We now have a script that we can configure Pythonista to use as a Share Extension.

Click on the Settings cog in the left hand panel:

Pythonista code snippet
Select the Settings cog from the left hand panel

Select Share Extension Shortcuts

Pythonista Settings
Pick "Share Extension Shortcuts" from the settings menu

Click on the Add (+) button and select the voice_notes.py script. You can also specify a title, icon and icon colour.

Creating a Pythonista share shortcut
Create a shortcut to your voice_notes.py file

Conclusion

Using a number of Serverless technologies and Pythonista, it has been possible to build a voice note transcribing solution for the iPad that doesn't require any technical input or heavy lifting by the end user.
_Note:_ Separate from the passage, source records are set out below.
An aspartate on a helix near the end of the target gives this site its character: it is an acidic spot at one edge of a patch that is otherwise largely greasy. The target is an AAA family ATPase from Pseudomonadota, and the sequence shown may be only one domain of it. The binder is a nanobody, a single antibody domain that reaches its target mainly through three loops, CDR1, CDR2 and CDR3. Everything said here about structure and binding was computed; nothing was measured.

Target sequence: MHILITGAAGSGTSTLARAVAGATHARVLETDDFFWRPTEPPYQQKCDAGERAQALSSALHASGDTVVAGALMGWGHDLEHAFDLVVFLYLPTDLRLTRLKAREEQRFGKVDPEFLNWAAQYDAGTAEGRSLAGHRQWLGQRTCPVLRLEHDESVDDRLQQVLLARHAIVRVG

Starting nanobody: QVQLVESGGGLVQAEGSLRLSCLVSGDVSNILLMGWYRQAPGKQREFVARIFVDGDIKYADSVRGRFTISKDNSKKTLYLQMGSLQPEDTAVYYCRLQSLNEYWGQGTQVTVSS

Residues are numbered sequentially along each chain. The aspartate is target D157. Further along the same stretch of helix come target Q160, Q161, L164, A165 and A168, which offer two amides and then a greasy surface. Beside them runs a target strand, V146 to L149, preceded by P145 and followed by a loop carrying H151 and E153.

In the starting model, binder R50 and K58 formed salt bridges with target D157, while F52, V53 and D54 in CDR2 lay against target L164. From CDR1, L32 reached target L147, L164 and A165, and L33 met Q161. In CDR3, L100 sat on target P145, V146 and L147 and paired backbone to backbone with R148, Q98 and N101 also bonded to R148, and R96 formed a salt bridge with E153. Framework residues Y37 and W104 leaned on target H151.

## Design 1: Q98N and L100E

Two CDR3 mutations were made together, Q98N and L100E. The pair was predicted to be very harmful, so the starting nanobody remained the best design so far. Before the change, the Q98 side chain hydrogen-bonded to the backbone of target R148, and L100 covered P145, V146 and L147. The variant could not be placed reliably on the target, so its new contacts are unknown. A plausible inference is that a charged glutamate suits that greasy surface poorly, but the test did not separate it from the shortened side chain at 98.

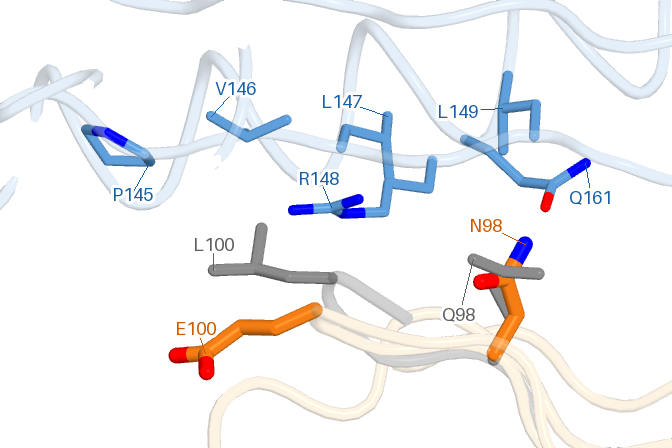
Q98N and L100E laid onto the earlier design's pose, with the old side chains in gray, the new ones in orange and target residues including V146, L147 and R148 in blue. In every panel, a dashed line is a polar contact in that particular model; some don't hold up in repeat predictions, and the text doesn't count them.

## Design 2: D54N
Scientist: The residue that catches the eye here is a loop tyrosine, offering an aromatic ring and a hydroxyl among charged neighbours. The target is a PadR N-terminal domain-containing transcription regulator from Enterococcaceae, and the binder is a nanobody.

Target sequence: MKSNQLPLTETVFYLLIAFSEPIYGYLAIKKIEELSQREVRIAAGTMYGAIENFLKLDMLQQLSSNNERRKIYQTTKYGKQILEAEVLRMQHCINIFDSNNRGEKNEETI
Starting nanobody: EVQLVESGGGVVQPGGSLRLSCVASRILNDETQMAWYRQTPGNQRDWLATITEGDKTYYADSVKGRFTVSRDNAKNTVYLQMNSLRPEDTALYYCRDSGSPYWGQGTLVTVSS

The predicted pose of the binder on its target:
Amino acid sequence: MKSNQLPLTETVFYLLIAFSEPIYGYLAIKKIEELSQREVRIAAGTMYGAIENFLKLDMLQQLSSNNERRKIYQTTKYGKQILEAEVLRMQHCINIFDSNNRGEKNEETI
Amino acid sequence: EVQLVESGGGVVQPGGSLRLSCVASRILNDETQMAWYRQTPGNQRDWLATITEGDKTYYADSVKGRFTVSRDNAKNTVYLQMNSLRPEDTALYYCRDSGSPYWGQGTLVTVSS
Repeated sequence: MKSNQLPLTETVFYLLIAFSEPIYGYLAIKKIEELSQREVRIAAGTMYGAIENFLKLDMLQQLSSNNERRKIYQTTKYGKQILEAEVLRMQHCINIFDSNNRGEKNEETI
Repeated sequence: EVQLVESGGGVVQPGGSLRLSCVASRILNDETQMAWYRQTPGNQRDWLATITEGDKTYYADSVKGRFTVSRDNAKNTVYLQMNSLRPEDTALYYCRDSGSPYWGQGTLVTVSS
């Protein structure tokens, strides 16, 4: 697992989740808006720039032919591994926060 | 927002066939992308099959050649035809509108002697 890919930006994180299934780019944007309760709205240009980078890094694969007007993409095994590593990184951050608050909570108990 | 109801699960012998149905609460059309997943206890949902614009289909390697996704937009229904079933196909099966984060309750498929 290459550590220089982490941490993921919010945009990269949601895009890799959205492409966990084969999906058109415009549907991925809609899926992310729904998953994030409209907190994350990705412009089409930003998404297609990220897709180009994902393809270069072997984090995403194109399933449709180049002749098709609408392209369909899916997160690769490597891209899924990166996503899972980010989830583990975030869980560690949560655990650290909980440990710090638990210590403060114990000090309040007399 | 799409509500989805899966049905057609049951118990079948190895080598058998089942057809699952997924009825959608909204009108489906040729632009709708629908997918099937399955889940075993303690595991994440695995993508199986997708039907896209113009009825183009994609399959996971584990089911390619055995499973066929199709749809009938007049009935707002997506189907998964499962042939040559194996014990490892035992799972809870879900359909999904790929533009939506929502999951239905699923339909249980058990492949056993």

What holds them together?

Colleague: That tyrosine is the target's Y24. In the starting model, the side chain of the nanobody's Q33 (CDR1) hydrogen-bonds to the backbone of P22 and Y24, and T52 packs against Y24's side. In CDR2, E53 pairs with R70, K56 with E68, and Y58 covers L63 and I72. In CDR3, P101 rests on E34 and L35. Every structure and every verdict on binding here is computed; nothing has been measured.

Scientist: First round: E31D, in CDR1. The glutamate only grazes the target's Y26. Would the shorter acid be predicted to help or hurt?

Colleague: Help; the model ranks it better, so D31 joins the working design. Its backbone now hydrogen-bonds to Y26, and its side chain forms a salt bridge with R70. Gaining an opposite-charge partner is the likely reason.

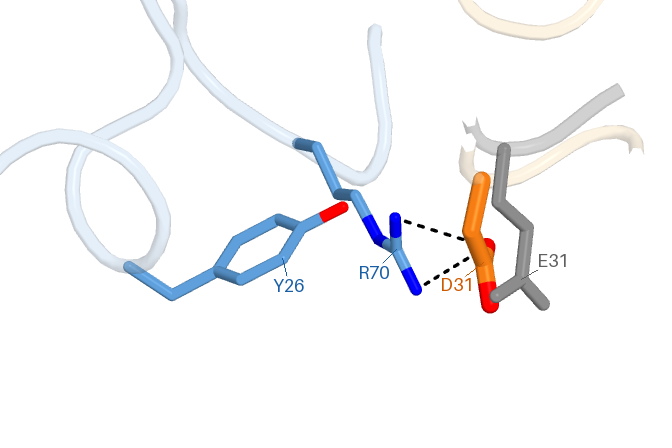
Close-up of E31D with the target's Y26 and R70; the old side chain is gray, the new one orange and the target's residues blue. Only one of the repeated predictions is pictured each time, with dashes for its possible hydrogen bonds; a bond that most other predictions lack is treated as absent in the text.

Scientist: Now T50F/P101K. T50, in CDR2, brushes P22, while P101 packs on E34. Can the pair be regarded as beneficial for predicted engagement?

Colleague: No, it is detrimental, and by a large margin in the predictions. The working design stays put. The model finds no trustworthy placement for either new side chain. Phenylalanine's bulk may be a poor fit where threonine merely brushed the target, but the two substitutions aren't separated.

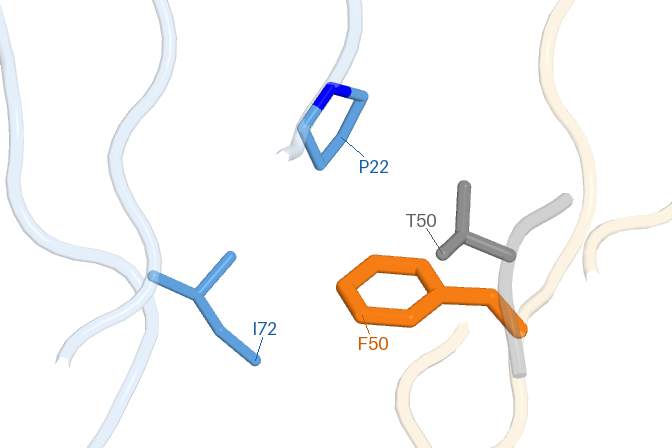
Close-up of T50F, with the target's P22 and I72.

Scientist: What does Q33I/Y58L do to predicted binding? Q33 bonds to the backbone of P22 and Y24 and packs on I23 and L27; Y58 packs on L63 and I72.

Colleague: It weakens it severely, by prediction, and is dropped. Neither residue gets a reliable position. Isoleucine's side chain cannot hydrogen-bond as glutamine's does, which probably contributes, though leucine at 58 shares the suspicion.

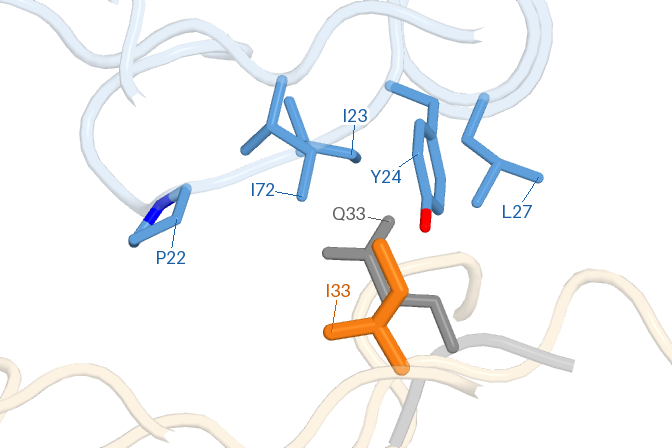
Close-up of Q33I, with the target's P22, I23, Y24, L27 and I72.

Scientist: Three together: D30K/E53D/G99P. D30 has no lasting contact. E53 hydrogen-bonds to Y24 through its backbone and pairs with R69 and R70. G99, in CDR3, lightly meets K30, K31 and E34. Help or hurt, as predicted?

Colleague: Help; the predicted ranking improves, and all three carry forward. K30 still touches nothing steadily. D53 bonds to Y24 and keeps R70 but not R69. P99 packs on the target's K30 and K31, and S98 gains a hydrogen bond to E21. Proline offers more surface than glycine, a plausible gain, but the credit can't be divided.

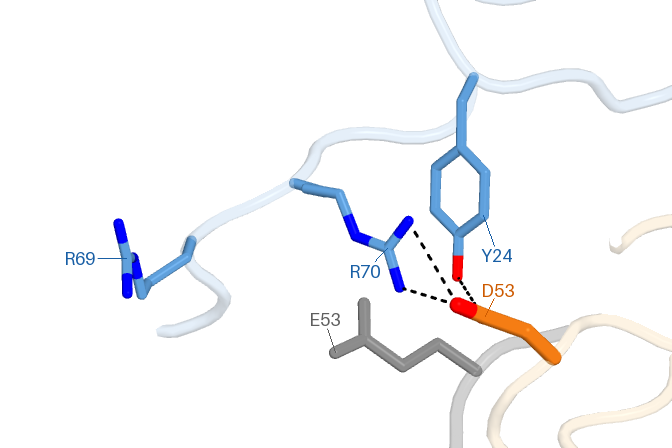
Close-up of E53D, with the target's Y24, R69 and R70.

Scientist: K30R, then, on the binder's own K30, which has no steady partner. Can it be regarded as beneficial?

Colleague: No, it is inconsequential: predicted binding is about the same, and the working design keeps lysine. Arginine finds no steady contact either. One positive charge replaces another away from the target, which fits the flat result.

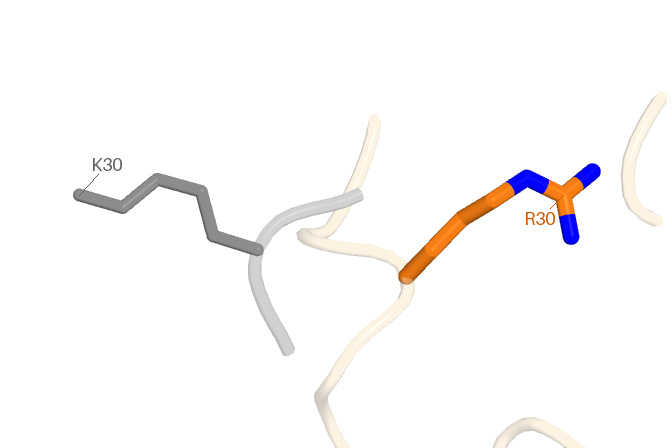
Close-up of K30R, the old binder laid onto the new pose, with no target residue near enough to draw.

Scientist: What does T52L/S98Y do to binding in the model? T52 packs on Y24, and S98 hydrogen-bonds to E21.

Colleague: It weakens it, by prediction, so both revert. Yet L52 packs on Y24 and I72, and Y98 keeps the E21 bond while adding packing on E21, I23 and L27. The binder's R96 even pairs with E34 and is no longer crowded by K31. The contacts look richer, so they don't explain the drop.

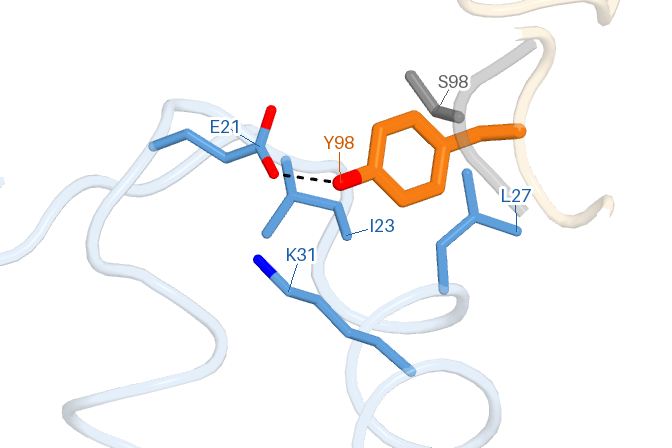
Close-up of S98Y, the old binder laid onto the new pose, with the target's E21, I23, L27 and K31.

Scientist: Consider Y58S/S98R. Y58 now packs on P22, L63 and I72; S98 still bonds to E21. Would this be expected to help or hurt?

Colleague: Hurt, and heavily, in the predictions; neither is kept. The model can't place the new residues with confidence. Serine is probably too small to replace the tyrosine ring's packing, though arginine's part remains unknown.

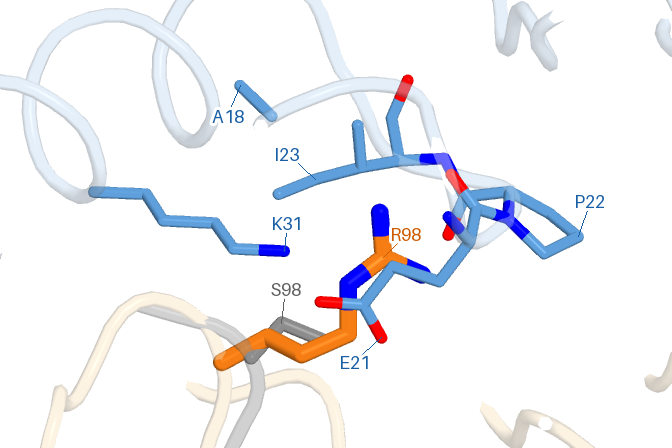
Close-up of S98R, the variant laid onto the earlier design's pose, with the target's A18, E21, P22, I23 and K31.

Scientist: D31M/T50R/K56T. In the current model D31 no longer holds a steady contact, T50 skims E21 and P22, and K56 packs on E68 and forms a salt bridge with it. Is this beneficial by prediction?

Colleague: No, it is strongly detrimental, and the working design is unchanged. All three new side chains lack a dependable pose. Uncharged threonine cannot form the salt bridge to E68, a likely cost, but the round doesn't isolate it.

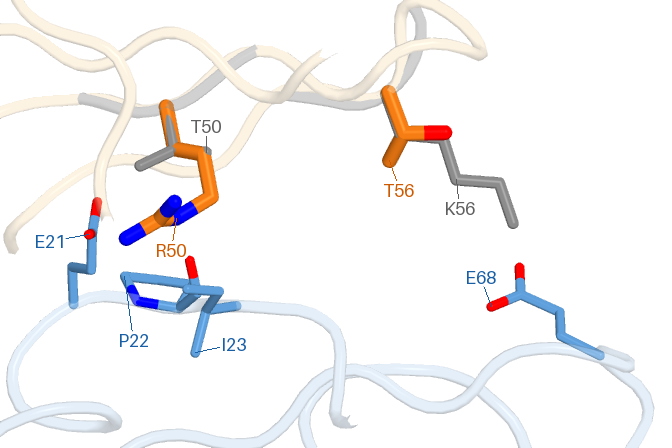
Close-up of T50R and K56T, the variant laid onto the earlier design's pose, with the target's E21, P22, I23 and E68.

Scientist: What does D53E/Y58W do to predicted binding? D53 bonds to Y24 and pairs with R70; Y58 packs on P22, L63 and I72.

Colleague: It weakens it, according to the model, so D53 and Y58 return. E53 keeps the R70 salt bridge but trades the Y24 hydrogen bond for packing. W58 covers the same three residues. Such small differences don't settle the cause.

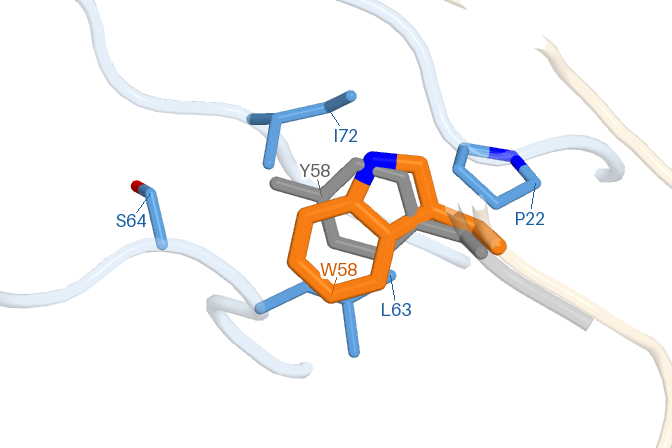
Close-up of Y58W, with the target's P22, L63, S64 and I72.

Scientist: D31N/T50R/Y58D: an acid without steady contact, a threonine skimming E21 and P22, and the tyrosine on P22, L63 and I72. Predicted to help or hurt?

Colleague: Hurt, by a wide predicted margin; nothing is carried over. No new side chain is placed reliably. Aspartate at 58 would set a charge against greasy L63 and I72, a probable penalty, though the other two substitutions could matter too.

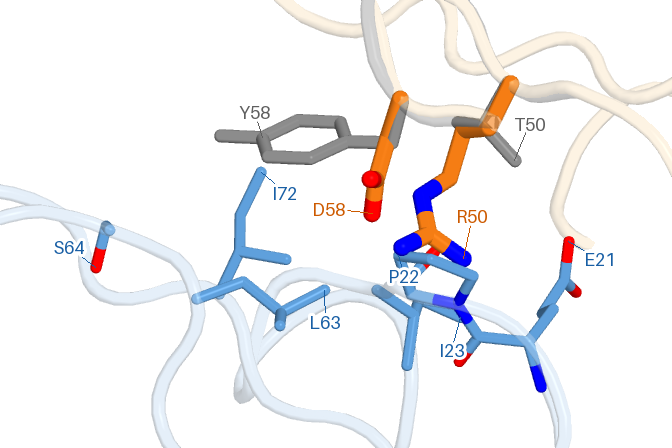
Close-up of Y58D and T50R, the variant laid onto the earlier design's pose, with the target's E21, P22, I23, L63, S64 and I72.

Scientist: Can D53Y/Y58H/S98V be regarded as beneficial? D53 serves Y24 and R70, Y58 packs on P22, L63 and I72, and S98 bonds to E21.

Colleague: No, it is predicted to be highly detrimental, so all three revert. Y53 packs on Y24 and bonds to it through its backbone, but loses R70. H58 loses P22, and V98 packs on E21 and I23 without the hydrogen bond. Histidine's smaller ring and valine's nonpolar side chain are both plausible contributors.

Once a voice note has been recorded, the Share process native to the iPad operation system can then be used to upload the voice note for transcribing, and minutes later you will receive an email with the transcribed text.

In all honesty I can't see myself using this all the time. But as this has been implemented using AWS Lambda Functions, S3, API Gateway and Transcribe, it has the benefit of being a service that is available 24x7, but only costs on a pay-as-you-go basis.